The camp was closed on 13 December after prisoner exchanges in August and October 1991. The remaining 70 prisoners were taken to a camp in Stara Gradiška, where they were exchanged in January 1992. By that time, the Croatian Army (HV) captured the empty camp in Bučje as a part of its Operation Papuk-91 in late 1991.

== Aftermath ==
On 27 January 1993, the county court in Požega filed an indictment against four Serbian paramilitaries, accusing them of taking a civilian to Bučje and torturing him, along with others in the camp. In April, the four were convicted in absentia. All were sentenced to 8 years imprisonment. In 2009 the county state attorney officially requested that the men be re-tried. In the changed indictment, new evidence suggested that the four did indeed take an individual to Bučje, but they did not participate in the torture of prisoners and had no influence on how long they would be imprisoned. Also, the person they forced to Bučje was captured in his workplace but was a member of the Ministry of the Interior reserve force.

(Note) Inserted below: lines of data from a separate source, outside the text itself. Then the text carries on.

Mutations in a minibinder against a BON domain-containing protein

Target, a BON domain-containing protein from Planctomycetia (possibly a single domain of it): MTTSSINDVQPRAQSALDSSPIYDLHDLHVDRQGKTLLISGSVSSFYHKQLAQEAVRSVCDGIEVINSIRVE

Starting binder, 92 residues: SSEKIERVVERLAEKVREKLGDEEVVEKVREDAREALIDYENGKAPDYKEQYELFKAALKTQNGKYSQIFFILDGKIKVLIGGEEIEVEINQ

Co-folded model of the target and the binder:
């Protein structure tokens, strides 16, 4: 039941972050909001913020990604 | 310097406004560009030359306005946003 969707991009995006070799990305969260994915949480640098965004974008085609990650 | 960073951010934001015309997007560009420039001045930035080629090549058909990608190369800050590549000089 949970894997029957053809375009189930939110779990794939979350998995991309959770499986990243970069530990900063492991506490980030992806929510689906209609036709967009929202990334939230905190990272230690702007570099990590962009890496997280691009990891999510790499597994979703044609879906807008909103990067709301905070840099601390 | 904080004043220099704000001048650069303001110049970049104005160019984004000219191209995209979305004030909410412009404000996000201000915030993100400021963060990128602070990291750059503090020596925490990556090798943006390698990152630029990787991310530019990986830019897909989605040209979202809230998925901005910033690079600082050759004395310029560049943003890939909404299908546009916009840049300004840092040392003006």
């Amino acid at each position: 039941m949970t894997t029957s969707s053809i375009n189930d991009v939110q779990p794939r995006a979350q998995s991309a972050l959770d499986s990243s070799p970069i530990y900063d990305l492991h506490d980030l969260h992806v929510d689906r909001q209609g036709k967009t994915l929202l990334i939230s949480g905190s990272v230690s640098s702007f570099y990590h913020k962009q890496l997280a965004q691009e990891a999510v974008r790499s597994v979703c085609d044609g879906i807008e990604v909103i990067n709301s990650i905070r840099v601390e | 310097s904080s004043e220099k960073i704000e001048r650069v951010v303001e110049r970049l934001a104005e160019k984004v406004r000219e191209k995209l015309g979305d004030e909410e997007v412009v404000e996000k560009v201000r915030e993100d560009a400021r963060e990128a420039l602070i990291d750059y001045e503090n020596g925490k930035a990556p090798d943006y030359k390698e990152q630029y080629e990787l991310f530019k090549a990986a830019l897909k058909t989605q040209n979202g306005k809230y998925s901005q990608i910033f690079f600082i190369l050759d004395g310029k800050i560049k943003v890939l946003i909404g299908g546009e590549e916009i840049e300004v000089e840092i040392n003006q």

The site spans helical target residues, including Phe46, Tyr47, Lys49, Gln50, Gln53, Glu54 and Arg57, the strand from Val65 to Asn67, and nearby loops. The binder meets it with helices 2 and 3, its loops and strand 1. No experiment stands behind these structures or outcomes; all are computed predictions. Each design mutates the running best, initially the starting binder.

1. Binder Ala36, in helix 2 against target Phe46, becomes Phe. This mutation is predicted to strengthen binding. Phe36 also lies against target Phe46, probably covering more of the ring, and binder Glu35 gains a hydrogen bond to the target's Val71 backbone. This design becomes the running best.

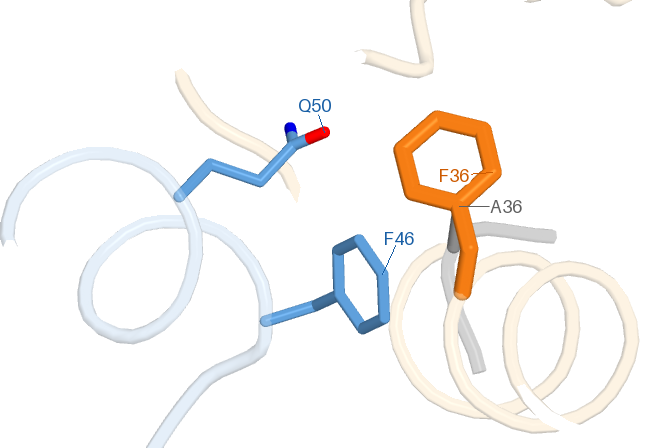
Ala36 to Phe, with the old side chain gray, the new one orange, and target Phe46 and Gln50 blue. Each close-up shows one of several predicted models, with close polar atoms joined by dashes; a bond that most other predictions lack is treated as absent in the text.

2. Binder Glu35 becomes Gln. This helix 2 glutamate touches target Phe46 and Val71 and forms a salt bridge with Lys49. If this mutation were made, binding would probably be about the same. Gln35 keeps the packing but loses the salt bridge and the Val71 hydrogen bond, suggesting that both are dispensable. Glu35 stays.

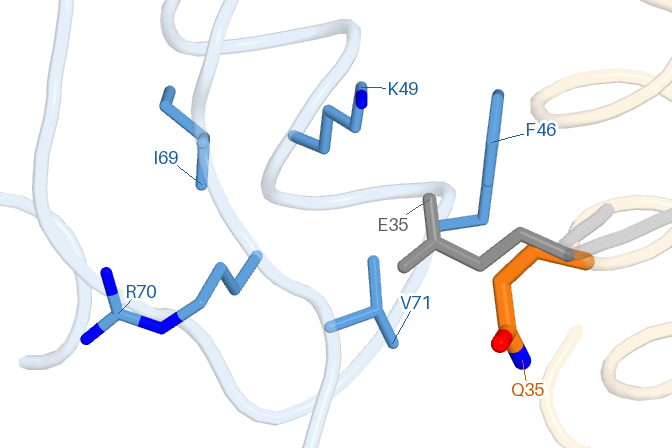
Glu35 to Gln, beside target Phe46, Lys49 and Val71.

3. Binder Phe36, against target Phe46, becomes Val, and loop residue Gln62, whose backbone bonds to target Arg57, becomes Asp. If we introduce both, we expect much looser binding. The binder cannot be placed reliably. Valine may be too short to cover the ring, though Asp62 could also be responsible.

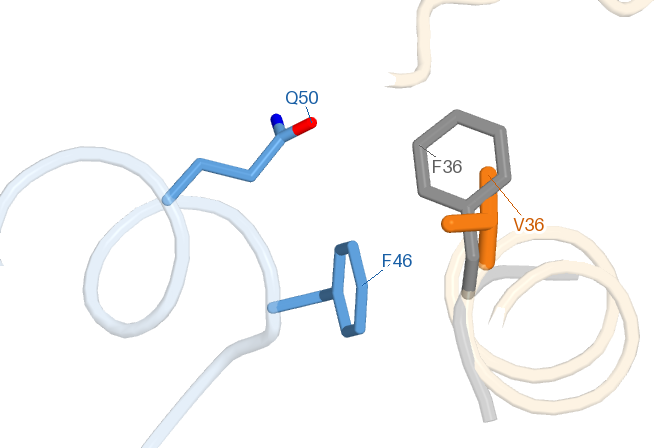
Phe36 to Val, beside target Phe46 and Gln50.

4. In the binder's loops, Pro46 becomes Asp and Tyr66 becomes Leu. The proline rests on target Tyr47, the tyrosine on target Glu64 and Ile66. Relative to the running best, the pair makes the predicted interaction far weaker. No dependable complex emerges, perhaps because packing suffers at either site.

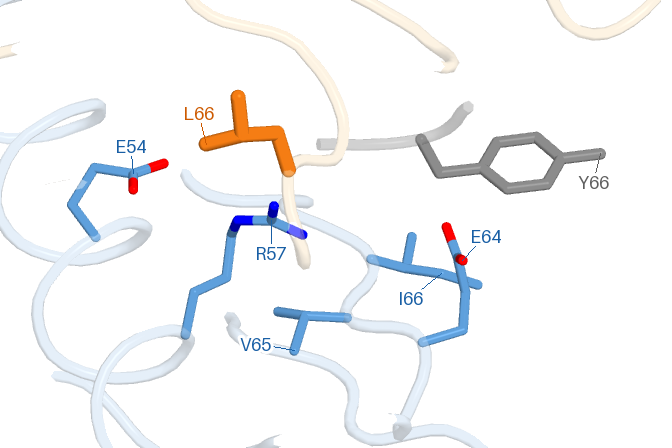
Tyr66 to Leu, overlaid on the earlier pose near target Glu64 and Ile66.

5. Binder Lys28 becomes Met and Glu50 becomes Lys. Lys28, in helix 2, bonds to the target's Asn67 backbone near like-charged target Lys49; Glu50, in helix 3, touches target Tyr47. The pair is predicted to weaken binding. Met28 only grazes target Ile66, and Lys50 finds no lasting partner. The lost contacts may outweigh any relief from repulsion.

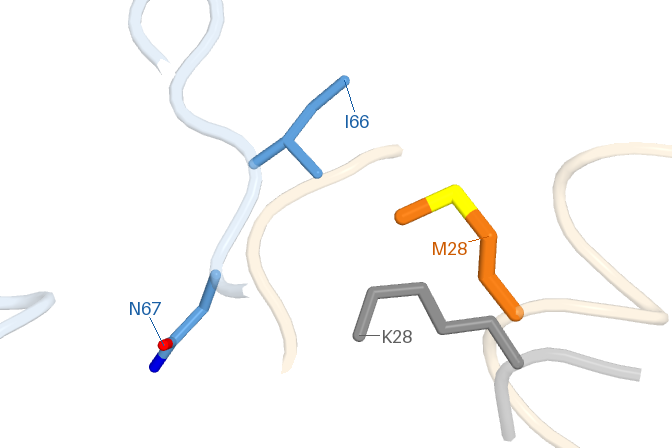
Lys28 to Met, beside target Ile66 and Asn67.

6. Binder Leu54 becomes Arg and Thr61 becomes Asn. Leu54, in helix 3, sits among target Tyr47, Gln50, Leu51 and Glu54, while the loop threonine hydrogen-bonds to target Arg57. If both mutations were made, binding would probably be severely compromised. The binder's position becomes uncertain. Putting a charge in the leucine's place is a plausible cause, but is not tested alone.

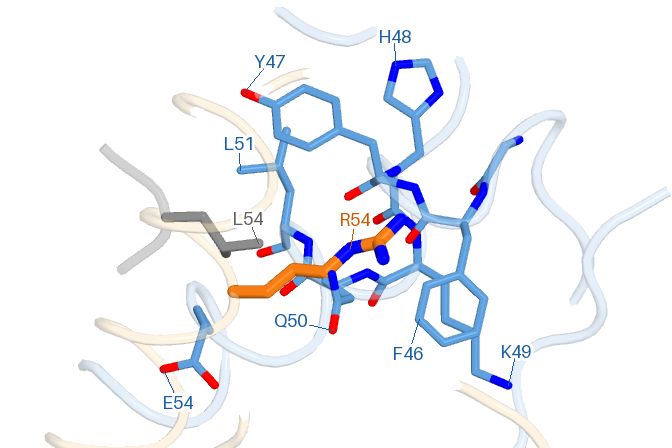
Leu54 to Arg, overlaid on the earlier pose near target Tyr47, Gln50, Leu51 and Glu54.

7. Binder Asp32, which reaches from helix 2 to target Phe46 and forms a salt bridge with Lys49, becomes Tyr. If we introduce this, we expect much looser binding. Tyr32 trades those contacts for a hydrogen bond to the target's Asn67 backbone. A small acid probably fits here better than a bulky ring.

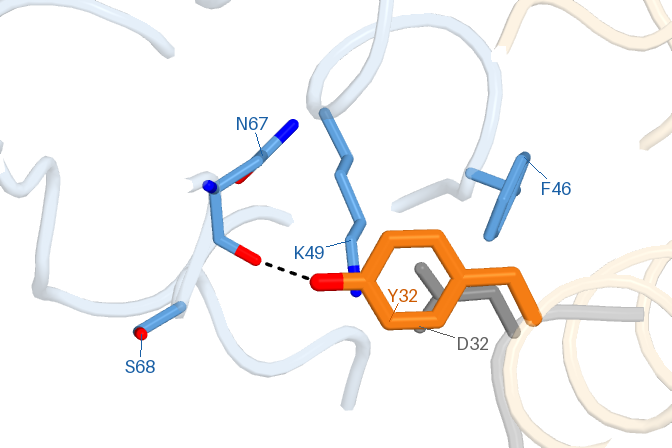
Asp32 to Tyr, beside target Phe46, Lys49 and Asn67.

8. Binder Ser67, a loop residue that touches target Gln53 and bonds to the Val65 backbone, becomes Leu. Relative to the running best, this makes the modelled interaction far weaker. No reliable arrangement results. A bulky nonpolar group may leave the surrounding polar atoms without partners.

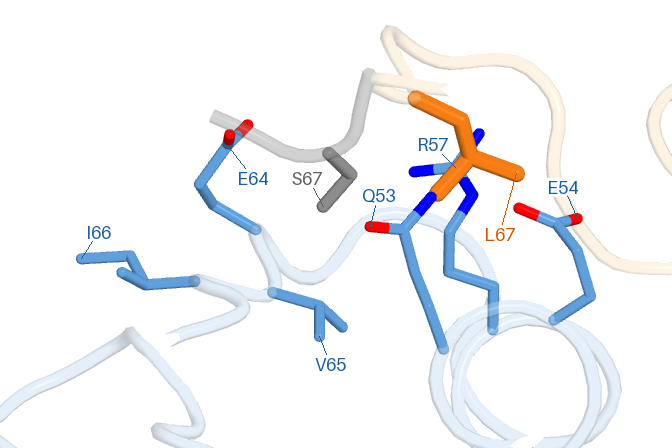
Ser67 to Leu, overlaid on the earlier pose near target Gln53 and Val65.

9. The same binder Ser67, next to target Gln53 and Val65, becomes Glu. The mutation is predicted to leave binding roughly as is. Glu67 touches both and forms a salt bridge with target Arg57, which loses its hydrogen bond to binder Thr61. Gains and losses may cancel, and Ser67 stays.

They were subsequently charged with armed mutiny against Croatia and were acquitted as part of a general amnesty.

In July 1999, the state attorney filed an indictment against R. A. for physically and psychologically abusing prisoners while serving as a guard in the camp. He was sentenced to six years imprisonment later that year. On 27 January 2007 the county court in Požega sentenced V. K., a guard in the camp, to 20 years in prison for abusing inmates at Bučje. On 2008 members of the veterans associations from Pakrac and Lipik collected information about the case and filed a report to the state attorney, naming 11 individuals whom they believed to be responsible for the opening of the camp.